§ **Source information**
= = =
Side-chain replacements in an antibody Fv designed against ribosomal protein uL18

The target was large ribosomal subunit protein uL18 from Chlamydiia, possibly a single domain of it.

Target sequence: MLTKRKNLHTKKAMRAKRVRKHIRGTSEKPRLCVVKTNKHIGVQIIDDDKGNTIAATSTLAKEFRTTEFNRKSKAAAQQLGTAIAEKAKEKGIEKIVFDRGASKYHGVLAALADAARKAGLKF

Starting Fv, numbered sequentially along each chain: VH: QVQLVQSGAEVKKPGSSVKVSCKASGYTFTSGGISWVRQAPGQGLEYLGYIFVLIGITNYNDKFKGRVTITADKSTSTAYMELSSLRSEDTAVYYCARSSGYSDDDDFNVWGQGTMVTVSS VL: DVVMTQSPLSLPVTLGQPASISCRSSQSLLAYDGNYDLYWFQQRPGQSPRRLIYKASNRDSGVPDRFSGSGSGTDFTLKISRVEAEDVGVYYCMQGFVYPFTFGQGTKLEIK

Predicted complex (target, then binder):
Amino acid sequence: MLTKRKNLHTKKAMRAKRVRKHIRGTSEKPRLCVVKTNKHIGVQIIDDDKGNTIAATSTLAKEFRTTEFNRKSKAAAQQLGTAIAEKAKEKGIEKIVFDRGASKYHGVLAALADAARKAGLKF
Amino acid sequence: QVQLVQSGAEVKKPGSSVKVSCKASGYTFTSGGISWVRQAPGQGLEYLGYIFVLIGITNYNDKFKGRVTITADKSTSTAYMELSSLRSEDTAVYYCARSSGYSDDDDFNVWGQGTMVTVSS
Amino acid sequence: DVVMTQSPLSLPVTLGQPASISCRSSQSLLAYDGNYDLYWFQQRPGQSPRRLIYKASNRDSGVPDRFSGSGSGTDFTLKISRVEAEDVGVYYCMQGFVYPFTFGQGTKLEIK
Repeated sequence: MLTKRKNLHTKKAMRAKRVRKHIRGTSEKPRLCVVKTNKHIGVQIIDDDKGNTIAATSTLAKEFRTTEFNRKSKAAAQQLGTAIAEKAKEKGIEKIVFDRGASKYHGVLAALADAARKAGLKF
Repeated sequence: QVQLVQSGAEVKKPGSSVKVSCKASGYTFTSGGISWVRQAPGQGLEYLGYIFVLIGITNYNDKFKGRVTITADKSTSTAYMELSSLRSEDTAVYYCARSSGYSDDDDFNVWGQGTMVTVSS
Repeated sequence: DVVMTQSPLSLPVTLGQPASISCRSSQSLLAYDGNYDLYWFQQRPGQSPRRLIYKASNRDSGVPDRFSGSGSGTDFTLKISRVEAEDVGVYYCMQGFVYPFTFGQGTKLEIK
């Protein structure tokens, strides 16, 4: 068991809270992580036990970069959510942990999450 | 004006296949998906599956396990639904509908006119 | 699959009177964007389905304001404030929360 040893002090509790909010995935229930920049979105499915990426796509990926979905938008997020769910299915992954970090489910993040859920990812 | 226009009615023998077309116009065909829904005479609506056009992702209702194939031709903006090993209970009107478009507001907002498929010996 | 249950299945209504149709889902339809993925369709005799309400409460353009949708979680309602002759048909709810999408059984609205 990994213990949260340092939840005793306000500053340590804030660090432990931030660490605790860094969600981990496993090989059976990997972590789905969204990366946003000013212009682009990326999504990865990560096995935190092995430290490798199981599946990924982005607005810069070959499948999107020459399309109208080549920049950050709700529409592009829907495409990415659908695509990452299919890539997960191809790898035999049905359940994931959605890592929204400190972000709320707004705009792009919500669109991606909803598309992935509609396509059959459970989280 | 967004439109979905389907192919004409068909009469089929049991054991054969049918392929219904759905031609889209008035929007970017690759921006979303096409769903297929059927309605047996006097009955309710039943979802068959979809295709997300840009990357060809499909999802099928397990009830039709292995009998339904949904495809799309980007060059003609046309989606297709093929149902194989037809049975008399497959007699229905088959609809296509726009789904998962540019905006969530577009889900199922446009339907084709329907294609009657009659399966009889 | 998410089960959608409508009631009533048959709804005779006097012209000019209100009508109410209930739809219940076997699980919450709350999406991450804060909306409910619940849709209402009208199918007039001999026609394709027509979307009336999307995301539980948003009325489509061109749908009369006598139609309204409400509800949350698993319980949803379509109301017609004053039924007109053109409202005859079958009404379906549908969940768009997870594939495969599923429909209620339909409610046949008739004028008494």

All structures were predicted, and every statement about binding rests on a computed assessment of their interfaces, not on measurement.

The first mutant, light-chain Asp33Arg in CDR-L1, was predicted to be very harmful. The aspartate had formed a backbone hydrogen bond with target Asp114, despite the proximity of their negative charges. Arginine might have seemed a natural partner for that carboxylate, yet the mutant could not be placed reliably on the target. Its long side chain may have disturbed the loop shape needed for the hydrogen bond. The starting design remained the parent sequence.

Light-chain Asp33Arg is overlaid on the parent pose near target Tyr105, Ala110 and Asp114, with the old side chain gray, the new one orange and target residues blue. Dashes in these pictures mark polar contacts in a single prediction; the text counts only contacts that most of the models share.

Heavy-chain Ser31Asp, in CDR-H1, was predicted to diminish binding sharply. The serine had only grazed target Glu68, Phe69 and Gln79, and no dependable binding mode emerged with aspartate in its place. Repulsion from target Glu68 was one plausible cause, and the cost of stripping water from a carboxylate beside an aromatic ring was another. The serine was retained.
= = =
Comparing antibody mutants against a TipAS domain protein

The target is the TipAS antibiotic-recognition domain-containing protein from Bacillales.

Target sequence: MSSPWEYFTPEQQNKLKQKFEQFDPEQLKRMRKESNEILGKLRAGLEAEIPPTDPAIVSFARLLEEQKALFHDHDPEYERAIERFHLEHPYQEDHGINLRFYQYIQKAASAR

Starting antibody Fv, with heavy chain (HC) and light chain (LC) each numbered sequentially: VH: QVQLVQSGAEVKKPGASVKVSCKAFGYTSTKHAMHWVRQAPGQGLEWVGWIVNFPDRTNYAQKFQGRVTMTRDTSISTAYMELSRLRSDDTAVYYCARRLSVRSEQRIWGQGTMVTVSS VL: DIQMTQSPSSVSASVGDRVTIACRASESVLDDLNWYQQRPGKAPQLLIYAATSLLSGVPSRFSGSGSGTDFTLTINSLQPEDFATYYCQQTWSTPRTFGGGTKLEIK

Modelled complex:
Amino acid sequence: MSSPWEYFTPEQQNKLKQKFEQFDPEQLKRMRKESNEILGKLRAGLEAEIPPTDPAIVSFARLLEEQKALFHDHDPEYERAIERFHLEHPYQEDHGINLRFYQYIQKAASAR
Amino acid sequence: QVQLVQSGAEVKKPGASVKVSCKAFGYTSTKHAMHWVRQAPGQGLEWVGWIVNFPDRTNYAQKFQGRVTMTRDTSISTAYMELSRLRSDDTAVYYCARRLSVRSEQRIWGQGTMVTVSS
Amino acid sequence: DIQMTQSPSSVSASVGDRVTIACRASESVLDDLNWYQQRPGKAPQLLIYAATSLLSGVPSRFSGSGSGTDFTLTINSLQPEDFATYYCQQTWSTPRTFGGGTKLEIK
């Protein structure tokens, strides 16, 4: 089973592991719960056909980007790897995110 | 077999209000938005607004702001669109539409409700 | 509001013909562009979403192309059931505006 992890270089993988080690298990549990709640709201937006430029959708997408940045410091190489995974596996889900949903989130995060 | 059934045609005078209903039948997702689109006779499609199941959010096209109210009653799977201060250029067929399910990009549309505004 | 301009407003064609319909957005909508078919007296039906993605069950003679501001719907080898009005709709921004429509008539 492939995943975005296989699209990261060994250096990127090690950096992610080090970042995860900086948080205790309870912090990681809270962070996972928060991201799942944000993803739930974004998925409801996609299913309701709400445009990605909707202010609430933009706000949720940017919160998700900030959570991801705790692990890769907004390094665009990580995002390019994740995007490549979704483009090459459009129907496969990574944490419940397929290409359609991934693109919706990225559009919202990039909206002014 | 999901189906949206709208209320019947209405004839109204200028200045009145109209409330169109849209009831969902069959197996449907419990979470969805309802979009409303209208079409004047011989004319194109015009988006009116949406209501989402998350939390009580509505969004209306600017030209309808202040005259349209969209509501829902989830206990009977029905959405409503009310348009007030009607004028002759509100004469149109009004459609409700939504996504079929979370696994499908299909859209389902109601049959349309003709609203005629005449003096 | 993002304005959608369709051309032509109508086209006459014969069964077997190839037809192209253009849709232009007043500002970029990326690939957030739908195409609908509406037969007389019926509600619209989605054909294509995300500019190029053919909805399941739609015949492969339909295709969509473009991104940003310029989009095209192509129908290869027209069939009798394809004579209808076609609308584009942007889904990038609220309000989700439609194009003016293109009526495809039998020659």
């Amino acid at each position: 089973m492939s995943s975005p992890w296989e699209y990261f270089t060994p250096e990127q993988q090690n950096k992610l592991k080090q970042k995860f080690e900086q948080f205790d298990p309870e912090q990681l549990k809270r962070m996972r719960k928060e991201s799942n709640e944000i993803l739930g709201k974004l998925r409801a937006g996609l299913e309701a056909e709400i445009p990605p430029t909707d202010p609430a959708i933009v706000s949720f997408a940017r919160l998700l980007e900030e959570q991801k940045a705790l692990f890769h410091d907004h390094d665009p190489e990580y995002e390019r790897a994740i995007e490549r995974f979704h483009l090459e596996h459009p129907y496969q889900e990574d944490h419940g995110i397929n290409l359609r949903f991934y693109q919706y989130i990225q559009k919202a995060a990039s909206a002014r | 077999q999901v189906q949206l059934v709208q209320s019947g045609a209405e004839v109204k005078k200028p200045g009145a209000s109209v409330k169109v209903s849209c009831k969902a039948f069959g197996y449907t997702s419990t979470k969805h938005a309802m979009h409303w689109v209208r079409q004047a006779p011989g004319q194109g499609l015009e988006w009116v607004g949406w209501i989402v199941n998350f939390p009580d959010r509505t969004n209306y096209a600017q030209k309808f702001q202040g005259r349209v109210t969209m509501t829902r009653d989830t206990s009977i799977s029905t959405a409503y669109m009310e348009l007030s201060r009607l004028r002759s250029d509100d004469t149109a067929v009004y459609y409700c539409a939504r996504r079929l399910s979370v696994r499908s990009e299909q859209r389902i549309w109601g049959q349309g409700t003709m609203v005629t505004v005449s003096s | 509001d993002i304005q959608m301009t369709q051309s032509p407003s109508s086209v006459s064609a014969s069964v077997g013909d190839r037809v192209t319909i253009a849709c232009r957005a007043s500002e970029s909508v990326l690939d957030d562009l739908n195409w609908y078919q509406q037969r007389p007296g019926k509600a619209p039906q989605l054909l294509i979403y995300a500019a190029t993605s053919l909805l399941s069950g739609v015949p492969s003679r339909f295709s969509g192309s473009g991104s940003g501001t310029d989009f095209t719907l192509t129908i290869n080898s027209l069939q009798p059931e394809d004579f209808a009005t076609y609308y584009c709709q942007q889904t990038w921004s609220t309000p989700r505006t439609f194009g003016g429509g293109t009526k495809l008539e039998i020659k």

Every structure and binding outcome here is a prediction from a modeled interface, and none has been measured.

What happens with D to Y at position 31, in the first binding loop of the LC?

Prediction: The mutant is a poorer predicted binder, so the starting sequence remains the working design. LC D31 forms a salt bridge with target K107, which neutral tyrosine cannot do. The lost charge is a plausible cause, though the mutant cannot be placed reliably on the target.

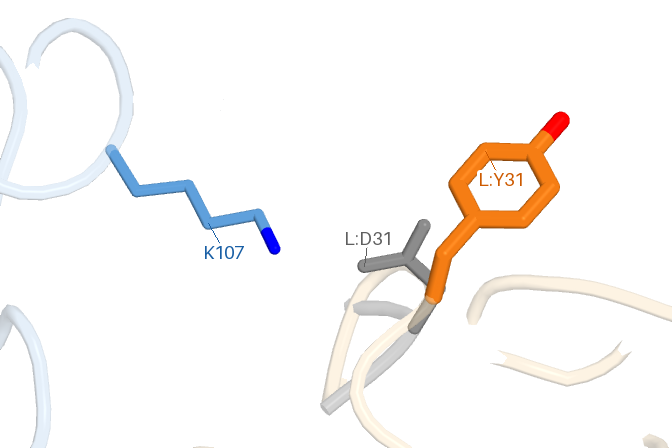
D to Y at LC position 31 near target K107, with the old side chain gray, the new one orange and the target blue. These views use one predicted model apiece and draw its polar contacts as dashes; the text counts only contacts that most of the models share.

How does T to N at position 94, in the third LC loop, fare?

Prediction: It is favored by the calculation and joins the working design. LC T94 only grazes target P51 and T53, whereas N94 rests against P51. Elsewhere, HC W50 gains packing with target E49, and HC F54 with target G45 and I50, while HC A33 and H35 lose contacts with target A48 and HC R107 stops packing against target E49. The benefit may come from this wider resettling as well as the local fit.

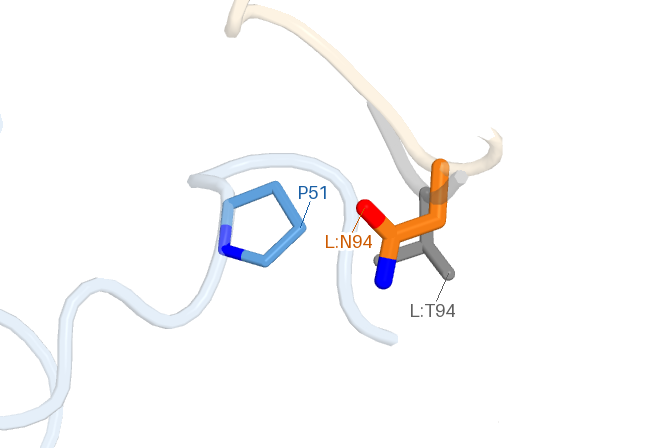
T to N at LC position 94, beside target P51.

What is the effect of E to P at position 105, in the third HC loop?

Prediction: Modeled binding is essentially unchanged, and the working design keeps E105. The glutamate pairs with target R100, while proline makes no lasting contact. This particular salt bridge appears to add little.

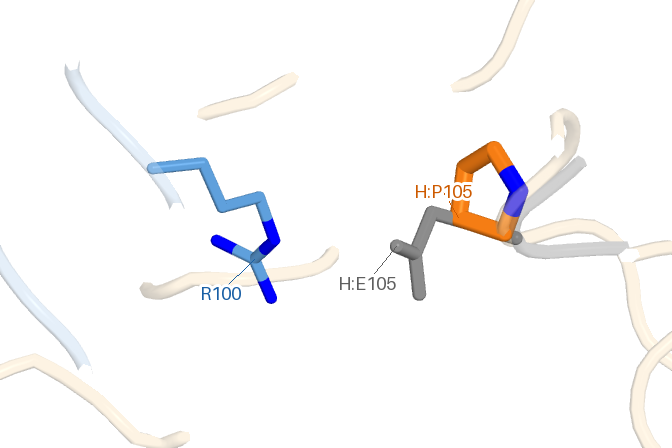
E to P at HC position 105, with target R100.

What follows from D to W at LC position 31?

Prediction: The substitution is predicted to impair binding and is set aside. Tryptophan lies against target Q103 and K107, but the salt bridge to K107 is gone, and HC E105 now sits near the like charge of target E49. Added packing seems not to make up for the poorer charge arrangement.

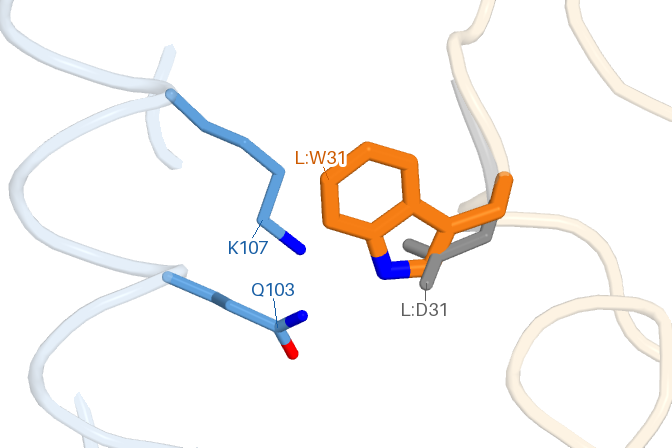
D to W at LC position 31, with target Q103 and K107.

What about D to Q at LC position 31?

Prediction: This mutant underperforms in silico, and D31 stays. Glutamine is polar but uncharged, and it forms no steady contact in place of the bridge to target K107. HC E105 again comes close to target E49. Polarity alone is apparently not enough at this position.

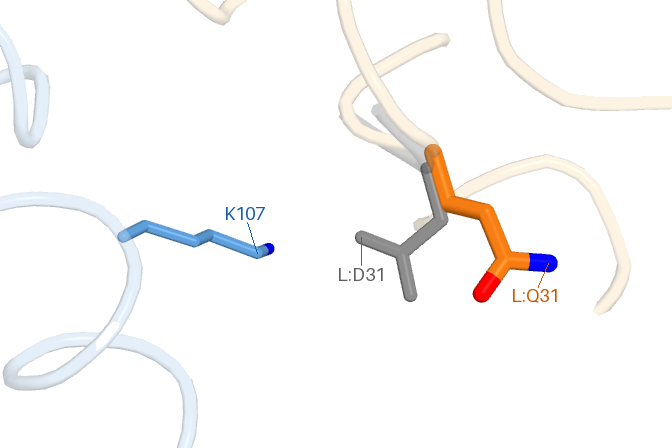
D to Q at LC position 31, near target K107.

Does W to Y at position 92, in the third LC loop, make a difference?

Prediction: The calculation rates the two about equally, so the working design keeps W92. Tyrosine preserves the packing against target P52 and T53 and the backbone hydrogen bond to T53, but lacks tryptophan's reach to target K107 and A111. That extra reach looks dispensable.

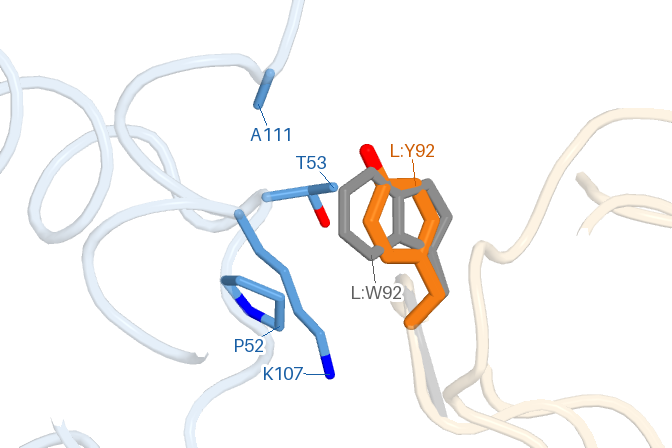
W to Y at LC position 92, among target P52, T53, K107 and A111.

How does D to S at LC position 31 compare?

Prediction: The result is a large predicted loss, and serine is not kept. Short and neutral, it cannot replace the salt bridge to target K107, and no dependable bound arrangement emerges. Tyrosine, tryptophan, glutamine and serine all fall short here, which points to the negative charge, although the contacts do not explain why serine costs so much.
= = =
Return one number, the count of lines in the records holding the word "rests".

2